Another curious fact is that I have exactly the same birthday as my girlfriend’s father and one of her best friends. If Freud had been a astrologist, he would have rubbed his hands with glee at upon hearing that little nugget of information.

Does it all mean something? Is there some kind of holistic significance or serendipity at work here?.......................You know, it would probably tickle my boss pink if he knew how I wile away the working day pondering such cosmically important issues.

Thursday, January 13, 2005


Forgive me. Forgive me. For I have been a neglectful little blogeroo. In order for lungs to work, they must exhale once in a while and this breath of fresh text is long overdue.

You see we went back to the Auld Sod for Christmas where I was promptly laid low with the flu and was thus able to enjoy the full sensory experience of a real Irish homecoming. Needless to say, sweating, shivering and coughing in bed did not get my creative juices flowing, so not a keyboard did I caress during the stay at my folks house.

While over there, my larynx did manage to stop manufacturing phlegm long enough for me to drop the big news on my family that CS and I are going to be parents. The moment of truth was caught on video and all, most dramatic. He or she will be the first of its generation in both families so the little bugger is going to get lavished with more attention than Paris Hilton.

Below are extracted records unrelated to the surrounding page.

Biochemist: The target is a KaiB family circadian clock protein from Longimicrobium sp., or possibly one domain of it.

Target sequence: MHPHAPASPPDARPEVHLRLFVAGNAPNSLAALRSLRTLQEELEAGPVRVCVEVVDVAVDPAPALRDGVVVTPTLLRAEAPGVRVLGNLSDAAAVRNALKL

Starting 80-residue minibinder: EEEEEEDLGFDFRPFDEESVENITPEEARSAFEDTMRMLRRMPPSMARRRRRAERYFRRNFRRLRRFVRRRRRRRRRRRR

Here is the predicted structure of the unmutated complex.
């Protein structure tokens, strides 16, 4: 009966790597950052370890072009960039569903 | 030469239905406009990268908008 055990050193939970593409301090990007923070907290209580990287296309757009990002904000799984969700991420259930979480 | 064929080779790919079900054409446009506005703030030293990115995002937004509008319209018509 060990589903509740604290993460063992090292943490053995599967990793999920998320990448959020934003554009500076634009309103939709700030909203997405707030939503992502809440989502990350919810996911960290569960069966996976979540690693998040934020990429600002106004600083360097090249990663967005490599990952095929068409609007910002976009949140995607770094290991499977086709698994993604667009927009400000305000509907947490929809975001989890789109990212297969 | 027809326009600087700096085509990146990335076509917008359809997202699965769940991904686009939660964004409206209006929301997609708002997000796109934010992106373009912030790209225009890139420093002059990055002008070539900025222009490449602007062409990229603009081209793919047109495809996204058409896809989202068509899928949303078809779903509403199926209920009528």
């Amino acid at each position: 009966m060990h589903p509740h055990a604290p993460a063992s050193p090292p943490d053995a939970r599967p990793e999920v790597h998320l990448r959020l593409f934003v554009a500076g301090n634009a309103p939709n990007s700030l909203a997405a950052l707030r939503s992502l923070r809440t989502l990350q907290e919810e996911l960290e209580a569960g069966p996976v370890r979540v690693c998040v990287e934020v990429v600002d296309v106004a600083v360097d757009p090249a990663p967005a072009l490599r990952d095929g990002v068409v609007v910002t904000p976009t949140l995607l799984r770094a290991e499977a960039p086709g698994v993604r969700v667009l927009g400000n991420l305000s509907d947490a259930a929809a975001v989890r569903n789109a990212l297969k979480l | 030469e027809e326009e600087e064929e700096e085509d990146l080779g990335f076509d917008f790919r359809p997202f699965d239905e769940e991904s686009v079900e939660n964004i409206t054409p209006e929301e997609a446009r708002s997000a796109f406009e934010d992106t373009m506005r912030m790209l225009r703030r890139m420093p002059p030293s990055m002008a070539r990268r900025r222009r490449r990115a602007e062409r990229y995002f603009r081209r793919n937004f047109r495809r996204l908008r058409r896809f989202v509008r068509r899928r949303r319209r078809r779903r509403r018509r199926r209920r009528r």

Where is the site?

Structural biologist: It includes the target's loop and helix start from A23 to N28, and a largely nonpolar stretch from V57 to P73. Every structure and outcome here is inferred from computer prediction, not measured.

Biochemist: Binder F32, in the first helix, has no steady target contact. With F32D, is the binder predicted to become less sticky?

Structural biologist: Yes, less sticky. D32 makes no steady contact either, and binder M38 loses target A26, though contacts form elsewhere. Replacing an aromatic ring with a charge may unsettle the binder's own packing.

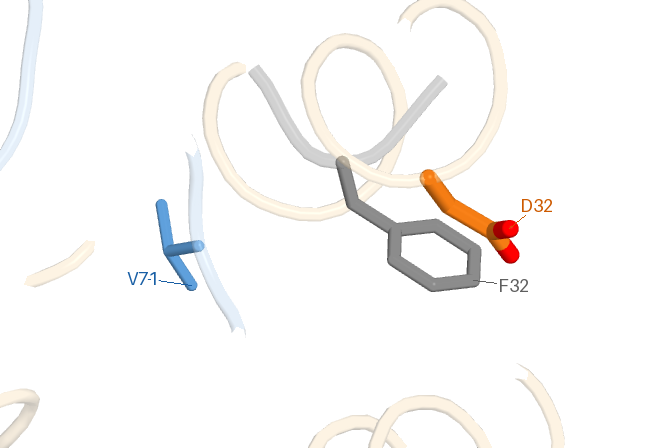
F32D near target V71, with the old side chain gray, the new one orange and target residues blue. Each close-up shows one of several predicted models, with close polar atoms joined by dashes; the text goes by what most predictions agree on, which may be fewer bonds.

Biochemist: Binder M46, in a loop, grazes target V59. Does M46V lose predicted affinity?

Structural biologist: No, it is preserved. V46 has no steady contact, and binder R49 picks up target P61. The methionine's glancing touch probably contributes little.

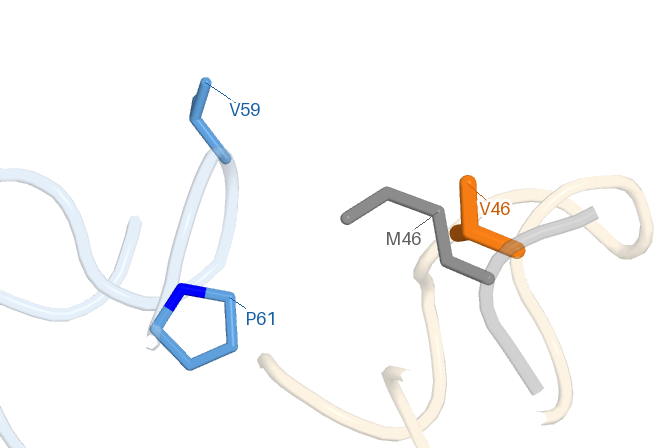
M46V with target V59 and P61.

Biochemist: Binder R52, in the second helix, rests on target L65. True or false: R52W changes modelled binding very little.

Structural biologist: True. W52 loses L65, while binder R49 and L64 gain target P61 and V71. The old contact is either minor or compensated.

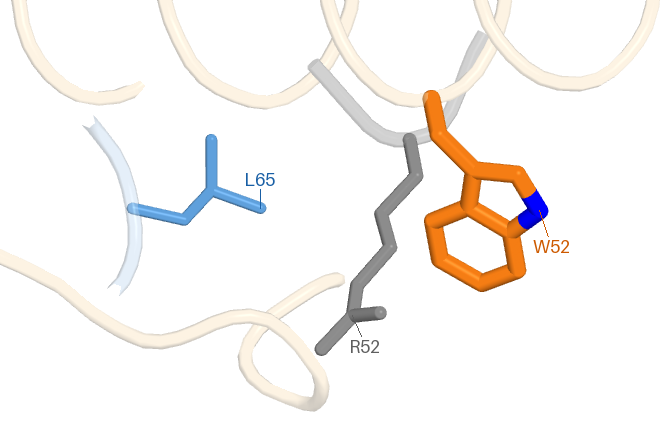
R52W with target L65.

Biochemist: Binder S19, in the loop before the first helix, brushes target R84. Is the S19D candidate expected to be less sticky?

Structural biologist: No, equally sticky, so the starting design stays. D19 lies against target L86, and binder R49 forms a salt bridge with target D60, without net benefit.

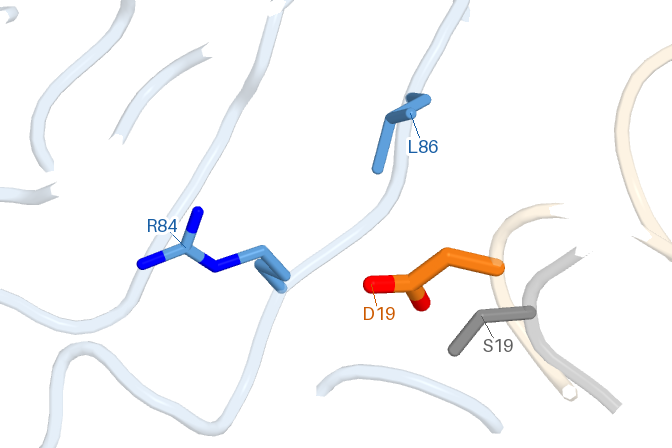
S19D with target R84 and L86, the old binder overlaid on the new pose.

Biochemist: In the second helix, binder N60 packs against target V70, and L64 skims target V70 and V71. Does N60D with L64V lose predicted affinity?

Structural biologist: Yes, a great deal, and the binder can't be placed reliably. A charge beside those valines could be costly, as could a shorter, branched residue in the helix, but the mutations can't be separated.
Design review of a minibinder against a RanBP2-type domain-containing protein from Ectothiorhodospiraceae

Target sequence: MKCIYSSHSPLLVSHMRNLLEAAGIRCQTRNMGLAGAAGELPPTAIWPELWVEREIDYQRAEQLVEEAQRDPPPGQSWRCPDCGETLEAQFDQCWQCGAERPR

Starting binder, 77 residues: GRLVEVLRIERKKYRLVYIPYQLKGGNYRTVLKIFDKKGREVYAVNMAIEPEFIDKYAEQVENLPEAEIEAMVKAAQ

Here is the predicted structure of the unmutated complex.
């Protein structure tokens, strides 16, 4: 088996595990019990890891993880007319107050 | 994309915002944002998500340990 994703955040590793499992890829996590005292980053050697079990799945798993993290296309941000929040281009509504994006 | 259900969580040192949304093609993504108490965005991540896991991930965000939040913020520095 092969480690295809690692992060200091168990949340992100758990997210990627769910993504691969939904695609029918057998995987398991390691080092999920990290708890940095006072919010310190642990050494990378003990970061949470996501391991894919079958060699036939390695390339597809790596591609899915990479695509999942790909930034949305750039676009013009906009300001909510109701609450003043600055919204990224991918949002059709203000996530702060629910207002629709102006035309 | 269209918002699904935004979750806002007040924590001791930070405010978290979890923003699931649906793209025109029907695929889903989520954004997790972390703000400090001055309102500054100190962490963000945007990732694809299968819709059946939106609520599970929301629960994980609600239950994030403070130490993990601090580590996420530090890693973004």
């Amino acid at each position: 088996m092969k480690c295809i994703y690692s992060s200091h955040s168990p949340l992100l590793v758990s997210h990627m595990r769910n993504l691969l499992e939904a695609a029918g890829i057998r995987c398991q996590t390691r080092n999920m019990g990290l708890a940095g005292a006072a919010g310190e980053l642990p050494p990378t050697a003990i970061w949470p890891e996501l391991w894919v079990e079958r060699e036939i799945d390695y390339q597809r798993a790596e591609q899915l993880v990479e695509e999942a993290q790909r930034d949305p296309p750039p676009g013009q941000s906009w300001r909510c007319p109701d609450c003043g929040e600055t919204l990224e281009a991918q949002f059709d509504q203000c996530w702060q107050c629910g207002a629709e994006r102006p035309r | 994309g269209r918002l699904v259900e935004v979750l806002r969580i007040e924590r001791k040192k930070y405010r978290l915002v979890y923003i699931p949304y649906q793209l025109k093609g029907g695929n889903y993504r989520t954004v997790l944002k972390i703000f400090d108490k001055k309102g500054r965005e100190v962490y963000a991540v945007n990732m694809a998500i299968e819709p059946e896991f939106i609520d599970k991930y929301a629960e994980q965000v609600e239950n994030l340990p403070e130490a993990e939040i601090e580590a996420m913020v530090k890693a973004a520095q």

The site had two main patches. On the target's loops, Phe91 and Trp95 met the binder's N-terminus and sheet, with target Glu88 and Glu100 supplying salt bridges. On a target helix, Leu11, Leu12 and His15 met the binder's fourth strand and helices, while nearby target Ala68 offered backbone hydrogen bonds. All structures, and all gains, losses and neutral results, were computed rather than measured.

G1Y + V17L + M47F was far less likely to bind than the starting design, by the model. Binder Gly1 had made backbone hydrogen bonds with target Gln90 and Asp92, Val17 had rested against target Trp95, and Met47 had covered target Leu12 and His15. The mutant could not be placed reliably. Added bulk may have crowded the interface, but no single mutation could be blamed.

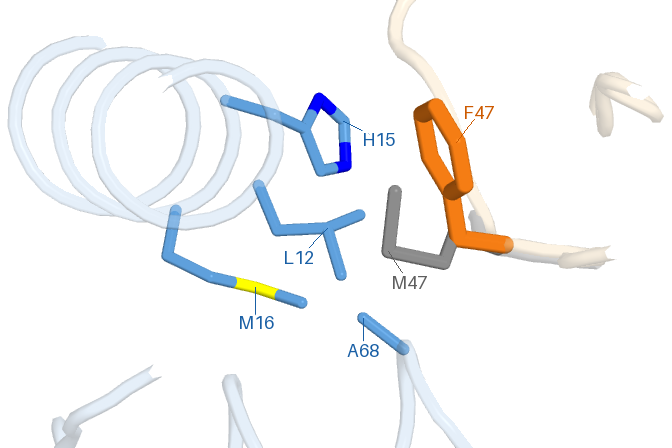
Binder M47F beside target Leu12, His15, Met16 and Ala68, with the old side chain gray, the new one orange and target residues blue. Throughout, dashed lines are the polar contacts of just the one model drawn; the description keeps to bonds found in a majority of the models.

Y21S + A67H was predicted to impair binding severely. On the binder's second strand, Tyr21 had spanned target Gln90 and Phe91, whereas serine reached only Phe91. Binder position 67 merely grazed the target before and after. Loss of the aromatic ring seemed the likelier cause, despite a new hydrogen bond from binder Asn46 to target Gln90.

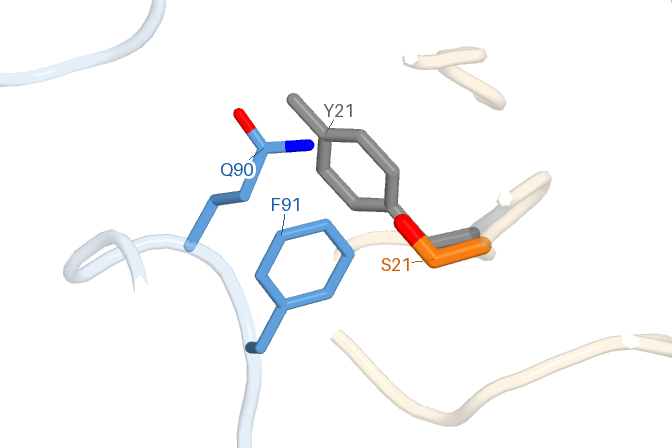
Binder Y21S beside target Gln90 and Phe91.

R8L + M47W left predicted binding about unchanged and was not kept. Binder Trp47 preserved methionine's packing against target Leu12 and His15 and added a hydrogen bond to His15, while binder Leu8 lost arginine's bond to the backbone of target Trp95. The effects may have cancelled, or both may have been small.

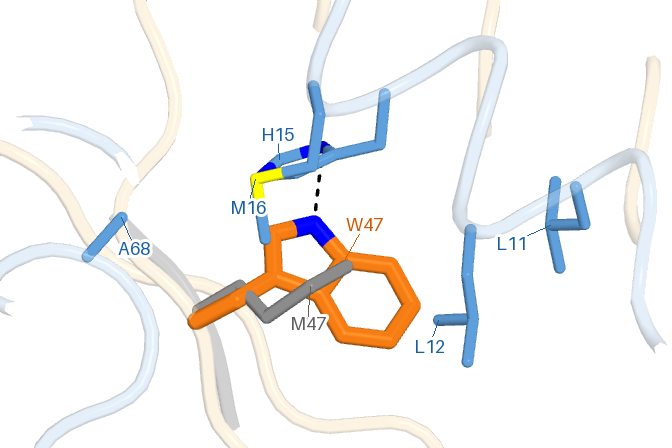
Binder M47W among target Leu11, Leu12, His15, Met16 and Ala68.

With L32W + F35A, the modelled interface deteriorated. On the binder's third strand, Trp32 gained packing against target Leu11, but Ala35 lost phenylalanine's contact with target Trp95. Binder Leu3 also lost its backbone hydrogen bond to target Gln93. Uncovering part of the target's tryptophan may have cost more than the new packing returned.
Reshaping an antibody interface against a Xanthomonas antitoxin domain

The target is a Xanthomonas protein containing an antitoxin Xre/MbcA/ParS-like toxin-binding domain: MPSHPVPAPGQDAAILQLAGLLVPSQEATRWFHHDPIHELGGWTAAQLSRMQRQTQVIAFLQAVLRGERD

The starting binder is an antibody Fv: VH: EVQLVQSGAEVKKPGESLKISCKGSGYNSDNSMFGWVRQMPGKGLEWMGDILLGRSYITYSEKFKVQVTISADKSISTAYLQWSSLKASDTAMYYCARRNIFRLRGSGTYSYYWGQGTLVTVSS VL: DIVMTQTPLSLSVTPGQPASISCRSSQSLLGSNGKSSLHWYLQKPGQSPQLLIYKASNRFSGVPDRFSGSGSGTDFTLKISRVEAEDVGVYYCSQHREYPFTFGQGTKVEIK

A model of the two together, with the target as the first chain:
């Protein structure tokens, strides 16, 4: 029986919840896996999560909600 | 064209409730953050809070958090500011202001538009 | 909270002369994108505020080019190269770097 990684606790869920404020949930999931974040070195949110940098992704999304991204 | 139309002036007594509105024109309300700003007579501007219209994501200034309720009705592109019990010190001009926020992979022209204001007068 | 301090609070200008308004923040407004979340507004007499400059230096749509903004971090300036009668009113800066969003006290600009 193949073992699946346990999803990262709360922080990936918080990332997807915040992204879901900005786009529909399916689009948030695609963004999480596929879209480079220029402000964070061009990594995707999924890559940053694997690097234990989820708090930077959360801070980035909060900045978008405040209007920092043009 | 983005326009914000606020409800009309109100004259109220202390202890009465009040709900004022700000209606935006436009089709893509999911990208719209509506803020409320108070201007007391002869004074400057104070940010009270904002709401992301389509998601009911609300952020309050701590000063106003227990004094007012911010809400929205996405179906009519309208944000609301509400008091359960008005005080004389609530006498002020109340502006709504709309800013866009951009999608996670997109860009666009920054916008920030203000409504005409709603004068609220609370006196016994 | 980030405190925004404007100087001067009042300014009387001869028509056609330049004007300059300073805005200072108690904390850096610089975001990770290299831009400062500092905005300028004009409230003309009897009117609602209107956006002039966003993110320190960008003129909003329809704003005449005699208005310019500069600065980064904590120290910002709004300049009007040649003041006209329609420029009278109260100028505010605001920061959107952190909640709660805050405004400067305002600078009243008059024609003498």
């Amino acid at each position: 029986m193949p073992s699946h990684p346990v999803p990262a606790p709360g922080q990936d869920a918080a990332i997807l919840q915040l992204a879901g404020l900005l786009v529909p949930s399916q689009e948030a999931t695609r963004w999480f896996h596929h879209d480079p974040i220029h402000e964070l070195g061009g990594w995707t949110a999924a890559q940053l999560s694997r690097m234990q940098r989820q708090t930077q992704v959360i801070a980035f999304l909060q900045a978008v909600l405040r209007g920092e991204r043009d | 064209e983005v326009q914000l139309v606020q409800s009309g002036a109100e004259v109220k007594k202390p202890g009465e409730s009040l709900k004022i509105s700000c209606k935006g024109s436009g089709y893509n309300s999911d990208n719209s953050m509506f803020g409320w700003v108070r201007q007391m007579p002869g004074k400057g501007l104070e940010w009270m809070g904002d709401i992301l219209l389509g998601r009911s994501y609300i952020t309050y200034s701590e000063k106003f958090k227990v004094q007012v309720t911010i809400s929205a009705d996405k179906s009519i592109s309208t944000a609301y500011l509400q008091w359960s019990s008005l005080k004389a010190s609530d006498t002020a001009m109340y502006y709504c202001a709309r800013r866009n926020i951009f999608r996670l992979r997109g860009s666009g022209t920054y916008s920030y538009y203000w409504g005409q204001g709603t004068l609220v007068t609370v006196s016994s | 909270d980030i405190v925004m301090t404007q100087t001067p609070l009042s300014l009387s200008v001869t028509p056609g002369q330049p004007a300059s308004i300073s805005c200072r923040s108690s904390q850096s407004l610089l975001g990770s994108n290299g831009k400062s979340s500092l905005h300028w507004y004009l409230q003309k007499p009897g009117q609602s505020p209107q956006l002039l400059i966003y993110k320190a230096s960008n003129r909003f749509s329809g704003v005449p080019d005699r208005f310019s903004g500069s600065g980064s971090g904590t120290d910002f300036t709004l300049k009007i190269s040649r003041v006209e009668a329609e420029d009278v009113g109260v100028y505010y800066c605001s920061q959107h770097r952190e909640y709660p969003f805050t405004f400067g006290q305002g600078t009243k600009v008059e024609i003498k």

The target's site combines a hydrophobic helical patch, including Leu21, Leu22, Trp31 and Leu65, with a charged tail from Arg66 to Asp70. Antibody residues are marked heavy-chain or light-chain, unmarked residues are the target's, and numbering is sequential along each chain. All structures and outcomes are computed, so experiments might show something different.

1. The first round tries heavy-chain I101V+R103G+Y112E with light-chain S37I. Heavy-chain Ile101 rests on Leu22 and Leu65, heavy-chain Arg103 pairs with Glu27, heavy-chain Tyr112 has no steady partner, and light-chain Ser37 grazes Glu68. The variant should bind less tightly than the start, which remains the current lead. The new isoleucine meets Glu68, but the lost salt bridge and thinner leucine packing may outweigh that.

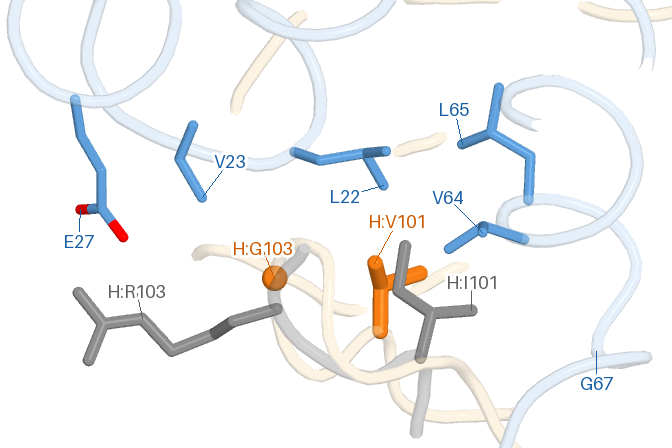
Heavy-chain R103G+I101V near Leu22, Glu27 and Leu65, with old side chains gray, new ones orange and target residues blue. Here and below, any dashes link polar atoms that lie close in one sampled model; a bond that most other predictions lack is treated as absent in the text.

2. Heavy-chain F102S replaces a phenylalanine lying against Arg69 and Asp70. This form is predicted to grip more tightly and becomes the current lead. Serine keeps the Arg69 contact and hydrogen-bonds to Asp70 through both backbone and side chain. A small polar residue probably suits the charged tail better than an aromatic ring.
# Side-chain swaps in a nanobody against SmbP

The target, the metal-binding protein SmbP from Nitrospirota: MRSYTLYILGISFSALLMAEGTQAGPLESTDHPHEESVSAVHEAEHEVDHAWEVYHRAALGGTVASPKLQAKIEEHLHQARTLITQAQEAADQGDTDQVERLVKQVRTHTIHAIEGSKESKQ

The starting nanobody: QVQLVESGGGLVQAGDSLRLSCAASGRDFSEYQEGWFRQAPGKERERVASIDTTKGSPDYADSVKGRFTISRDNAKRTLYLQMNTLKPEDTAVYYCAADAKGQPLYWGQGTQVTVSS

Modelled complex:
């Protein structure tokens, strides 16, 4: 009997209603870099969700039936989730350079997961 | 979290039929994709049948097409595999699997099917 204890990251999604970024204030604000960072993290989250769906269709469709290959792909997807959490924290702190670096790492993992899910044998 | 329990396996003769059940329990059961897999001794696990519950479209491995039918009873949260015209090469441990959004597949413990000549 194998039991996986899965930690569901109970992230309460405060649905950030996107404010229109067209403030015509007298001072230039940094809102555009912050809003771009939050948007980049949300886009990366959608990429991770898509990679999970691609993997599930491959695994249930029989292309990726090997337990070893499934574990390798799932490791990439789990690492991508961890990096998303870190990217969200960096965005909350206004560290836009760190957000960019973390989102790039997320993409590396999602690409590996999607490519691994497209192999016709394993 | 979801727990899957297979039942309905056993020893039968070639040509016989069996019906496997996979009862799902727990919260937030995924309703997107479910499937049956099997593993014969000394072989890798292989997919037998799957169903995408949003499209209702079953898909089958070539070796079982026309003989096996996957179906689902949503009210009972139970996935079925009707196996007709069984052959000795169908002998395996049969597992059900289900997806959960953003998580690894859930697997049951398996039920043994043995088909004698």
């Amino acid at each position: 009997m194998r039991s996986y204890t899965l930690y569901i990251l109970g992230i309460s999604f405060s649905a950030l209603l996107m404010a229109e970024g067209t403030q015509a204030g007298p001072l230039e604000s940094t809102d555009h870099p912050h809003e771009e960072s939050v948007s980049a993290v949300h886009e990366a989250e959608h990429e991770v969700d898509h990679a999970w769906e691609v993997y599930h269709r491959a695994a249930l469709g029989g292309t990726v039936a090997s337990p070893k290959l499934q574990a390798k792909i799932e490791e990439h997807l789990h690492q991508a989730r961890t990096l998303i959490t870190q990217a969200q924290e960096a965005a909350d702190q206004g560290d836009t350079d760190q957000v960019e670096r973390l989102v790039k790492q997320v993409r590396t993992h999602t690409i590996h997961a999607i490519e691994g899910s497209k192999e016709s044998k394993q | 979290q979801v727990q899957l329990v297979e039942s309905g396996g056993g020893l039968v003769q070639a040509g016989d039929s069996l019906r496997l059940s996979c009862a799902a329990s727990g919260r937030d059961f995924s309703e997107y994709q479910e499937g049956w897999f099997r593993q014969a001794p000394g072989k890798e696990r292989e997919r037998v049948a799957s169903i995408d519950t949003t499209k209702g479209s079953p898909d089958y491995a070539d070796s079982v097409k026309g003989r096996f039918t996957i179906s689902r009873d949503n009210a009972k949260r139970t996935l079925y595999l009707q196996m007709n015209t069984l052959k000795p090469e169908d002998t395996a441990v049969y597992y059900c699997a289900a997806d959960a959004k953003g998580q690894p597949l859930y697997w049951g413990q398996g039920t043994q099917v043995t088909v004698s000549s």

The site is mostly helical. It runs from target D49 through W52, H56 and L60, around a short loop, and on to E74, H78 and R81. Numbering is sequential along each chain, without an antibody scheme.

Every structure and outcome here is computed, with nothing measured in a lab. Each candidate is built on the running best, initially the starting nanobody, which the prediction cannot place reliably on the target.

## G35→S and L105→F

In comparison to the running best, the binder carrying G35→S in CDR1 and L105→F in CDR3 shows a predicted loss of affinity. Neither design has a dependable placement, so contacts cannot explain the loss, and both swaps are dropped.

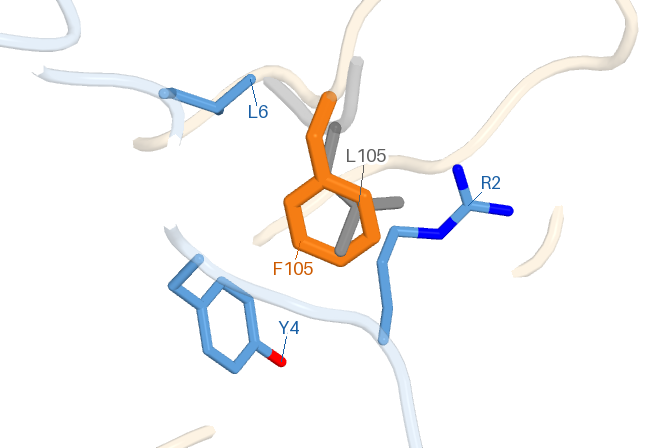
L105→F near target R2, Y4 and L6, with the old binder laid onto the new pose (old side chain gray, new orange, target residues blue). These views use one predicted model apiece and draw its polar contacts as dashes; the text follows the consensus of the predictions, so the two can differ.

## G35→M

Now I know what you’re thinking. This is going to end up being one of those ‘we’re-having-a-baby’ blogs. But fear not, for although it is true that I’ll have to put off a couple of personal projects (polar expedition, cure for cancer etc.), I do promise that there will be no future talk of epidurals, snot pumps or green-hued caca .There’s well enough baby talk in blogland without me dumping my two cents worth there as well.

It is also worth remembering that this is a shared blog and Lung Brother Nº. 1 (or Lung the Elder as he’s known to his friends and chiropractors) can always be counted on to give a version of his fancy free life of leisure, unfettered by offspring or the like.